Rectilinear Motion (or Linear Motion) is a specific form of motion. It is a motion that occurs in a single direction or axis. All the motion-related parameters are along one direction. Hence, the motion is also called motion in one dimension.
Index
Rectilinear Motion Definition
Rectilinear motion definition can be stated as a motion that occurs along a single direction only. It can also be called straight-line motion. The entire motion can be described without needing to use vectors.
Rectilinear Motion Examples
Here are some of the rectilinear motion examples from our daily life.
- An athlete running on a track
- A bead moving on a fixed rod
- A train moving on a straight track
- Swimmer swimming in parallel
- An object falling straight down
Quantities Involved
Here we discuss some quantities involved in linear motion.
Distance
It is the total distance covered by the moving object/particle. For example, if an object moves 10 meters forward and 6 meters backwards, the total distance covered is 10+6 = 16 meters.
Displacement
It is the NET distance between starting and endpoint of motion. Using the same example as above, if the body moves 10 m forwards and 6 m backwards, it is only (10-6) m away from starting point. Thus, displacement is just 4 meters.
Velocity
Velocity \((\mathbf{v})\) is the rate of change of displacement. It has a direction. In linear motion, this direction is represented by a positive or negative sign. The boldface indicates the fact that it has a direction.
Average Velocity
It is given by the displacement \(\mathbf{s_2 – s_1}\) divided by the total interval of time \((t_2 – t_1)\) it takes cover.
In other words,
\(\bar{\mathbf{v}} = \frac{\mathbf{s_2-s_1}}{t_2 – t_1}\)
Instantaneous Velocity
It is the limit of average velocity when time interval goes to zero. It gives the velocity of an object at a specific instant.
\(\mathbf{v} = \lim_{{(t_2 – t_1)} \rightarrow 0} \frac{\mathbf{s_2-s_1}}{t_2-t_1} = \lim_{{\Delta t} \rightarrow 0} \frac{\mathbf{\Delta s}}{\Delta t} = \frac{d\mathbf{s}}{dt}\)
Thus, it is the time-derivative of displacement.
Speed
Speed (\(v)\) is the magnitude of velocity. As such, it has no direction and is always non-negative. Unlike velocity, it is denoted without boldface as it has no direction.
Average Speed
It is denoted by \(\bar{v}\). It can be given by distance (\(Delta d)\) covered in a given time interval \((\Delta t)\).
Mathematically,
\(\bar{v} = \frac{\Delta d}{\Delta t}\)
Acceleration
It is the rate of change of velocity. It is denoted by \(\mathbf{a}\). The boldface denotes that it has direction. In linear motion, the direction is given by the sign.
Mathematically,
\(\mathbf{a} = \frac{d\mathbf{v}}{dt} = \frac{d^2 \mathbf{s}}{dt^2}\)

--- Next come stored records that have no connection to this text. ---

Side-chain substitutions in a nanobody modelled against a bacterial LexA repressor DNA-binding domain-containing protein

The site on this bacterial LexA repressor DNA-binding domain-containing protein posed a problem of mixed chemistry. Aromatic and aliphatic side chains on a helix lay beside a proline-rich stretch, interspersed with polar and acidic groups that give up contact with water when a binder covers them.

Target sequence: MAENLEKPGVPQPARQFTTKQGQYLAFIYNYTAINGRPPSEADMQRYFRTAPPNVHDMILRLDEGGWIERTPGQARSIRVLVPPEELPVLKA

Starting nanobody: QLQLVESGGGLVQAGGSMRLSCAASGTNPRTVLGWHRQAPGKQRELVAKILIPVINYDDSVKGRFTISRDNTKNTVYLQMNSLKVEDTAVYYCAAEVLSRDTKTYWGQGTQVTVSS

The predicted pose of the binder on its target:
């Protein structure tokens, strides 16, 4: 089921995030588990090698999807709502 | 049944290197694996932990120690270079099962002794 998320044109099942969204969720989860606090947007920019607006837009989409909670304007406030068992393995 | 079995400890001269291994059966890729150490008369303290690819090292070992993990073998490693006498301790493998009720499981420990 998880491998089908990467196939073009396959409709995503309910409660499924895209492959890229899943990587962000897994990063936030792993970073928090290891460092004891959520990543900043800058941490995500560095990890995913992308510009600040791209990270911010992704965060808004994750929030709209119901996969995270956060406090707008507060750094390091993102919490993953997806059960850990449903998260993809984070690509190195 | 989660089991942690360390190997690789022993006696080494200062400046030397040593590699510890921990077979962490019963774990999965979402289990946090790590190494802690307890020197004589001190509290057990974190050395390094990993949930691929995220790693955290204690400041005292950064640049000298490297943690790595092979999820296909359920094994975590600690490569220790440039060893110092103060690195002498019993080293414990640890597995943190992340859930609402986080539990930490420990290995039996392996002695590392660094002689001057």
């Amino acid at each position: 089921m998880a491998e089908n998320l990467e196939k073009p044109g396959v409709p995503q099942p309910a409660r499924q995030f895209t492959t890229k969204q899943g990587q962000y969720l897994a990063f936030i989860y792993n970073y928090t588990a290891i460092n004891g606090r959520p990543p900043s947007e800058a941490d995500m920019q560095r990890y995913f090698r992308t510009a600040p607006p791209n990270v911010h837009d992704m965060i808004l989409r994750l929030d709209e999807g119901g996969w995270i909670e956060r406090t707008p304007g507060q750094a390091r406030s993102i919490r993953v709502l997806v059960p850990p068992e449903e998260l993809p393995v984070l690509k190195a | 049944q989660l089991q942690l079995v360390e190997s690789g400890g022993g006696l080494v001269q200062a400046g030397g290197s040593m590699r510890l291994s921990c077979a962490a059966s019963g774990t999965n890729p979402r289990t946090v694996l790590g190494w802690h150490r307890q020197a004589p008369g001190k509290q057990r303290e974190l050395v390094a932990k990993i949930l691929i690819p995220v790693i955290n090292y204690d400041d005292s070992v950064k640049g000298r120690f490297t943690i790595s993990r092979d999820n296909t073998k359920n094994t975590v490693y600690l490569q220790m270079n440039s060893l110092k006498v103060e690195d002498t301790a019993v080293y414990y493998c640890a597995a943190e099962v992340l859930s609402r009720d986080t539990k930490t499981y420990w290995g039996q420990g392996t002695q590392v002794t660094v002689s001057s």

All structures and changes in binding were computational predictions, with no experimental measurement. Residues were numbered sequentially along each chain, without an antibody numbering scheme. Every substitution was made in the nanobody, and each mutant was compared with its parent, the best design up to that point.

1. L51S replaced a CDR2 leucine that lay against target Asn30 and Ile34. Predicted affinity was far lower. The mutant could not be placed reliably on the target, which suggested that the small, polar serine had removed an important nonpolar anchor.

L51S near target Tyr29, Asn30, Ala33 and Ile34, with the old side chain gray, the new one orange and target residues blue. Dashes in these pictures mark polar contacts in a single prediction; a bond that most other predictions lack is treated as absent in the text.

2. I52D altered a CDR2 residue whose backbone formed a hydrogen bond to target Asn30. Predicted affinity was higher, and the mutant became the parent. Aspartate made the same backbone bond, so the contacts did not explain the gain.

Types of Rectilinear Motion
Now, let us discuss different types of rectilinear motion we encounter on daily basis.
Uniform Rectilinear Motion
In this type of linear motion, velocity is constant. There is no acceleration and no net external force acting on the object.
Uniformly Accelerated Rectilinear Motion
In this linear motion, velocity is changing but the acceleration is constant also known as Kinematic Equations. The motion of the body an be given by the three equations of motion
\(\mathbf{v} = \mathbf{u} + \mathbf{a}t\)
\(\mathbf{s} = \mathbf{u}t + \frac{1}{2} \mathbf{a} t^2\)
\(\mathbf{v^2} – \mathbf{u^2} = 2 \mathbf{a} \cdot \mathbf{s}\)
Know more on Rectilinear Motion Formula
Non-uniformly Accelerated Rectilinear Motion
Here, neither velocity nor acceleration is constant. Both can vary with time.
FAQs
It is a type of motion that happens along one direction or axis only. It is also known as linear motion.
Velocity is the rate of change of displacement, it has both magnitude and direction, while speed is simply the magnitude of velocity, it doesn’t have direction.
The three equations of motion are:
\(\mathbf{v} = \mathbf{u} + \mathbf{a}t\)
\(\mathbf{s} = \mathbf{u}t + \frac{1}{2} \mathbf{a} t^2\)
\(v^2 – u^2 = 2 \mathbf{a} \cdot \mathbf{s}\)
They are applicable for uniformly accelerated motion.
Rectilinear motion occurs in a single direction, and is thus one-dimensional. It can be called motion in a straight line.
Curvilinear motion occurs along a curve rather than a line. It can thus be two- or three-dimensional.